Distillery ERP software allows the staff to take care of the following measures to promote the accuracy of the inventory values:
Different beverages require varying periods to manufacture, ranging from many months to a few years. Therefore distilleries need to maintain other costing protocols to take into account all these factors.
Distillery ERP software takes input from the manufacturing team, production staff, and all other departments in the company that helps ensure that the costs reflect the level of effort and input necessary for manufacturing different types of beverages. The inventory accounting personnel also plays a crucial role by routinely observing the beverage manufacturing process and noting the changes in the process that influence data collection or accounting costing approach.
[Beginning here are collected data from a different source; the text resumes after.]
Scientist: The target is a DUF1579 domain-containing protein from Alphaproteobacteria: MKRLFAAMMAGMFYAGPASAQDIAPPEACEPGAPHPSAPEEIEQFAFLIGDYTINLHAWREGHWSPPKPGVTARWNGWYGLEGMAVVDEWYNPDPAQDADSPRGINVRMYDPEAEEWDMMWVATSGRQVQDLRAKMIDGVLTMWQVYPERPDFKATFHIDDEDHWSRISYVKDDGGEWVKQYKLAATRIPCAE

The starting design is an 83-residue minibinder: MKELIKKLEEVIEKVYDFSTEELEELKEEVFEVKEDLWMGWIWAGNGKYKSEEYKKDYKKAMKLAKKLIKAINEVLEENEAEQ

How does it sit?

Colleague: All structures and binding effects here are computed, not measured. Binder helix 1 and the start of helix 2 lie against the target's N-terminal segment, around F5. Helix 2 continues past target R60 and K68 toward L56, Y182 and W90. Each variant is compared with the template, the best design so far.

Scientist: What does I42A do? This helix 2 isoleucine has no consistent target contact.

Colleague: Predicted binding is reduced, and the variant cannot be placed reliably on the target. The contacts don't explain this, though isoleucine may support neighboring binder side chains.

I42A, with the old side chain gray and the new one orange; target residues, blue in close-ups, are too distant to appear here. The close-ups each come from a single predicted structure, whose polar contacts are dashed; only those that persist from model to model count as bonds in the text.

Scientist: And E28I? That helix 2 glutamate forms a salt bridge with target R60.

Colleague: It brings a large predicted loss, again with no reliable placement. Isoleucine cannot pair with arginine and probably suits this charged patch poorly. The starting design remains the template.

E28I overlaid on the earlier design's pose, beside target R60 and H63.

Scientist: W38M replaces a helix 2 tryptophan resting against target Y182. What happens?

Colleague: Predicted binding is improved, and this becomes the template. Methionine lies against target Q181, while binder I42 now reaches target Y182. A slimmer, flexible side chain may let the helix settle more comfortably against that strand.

You can start by creating a spreadsheet that considers every component in the production cycle, including labor, raw materials, services, overheads.
To properly apply costs, distillery companies must maintain a complete record of inventory quantities across each production stage along with the cost of product information. So, an efficient inventory count system — including manual counting and an automated inventory tracking system — is indispensable for distilleries.
A physical count is done every month or quarter and the results are displayed at the end of every reporting period. Sometimes, owing to contractual or regulatory requirements, the inventory counts are done more than once in an accounting period. Nevertheless, each distillery business must conduct an inventory count at least once at the end of each fiscal year. A distillery ERP software allows companies to automatically perform inventory counts quickly and efficiently.
A POS system is ideal for distillery companies with a robust online presence, including eCommerce, tasting rooms, and wine clubs. Today, with advancements in distillery ERP software, even small distilleries can use ERP software for accepting credit card payments. However, the most crucial benefit of using distillery ERP software is that it allows beverage manufacturing companies to leverage a POS terminal to minimize the transaction complexities associated with accounting.
POS terminals provide the following three benefits:
POS terminals also eliminate the risk of internal theft in retail operations. For example, they can verify the amount of cash deposited in the company’s bank account by counting the money collected in the tasting room. Moreover, it also calculates the depleted inventory and the potential losses recorded in the room.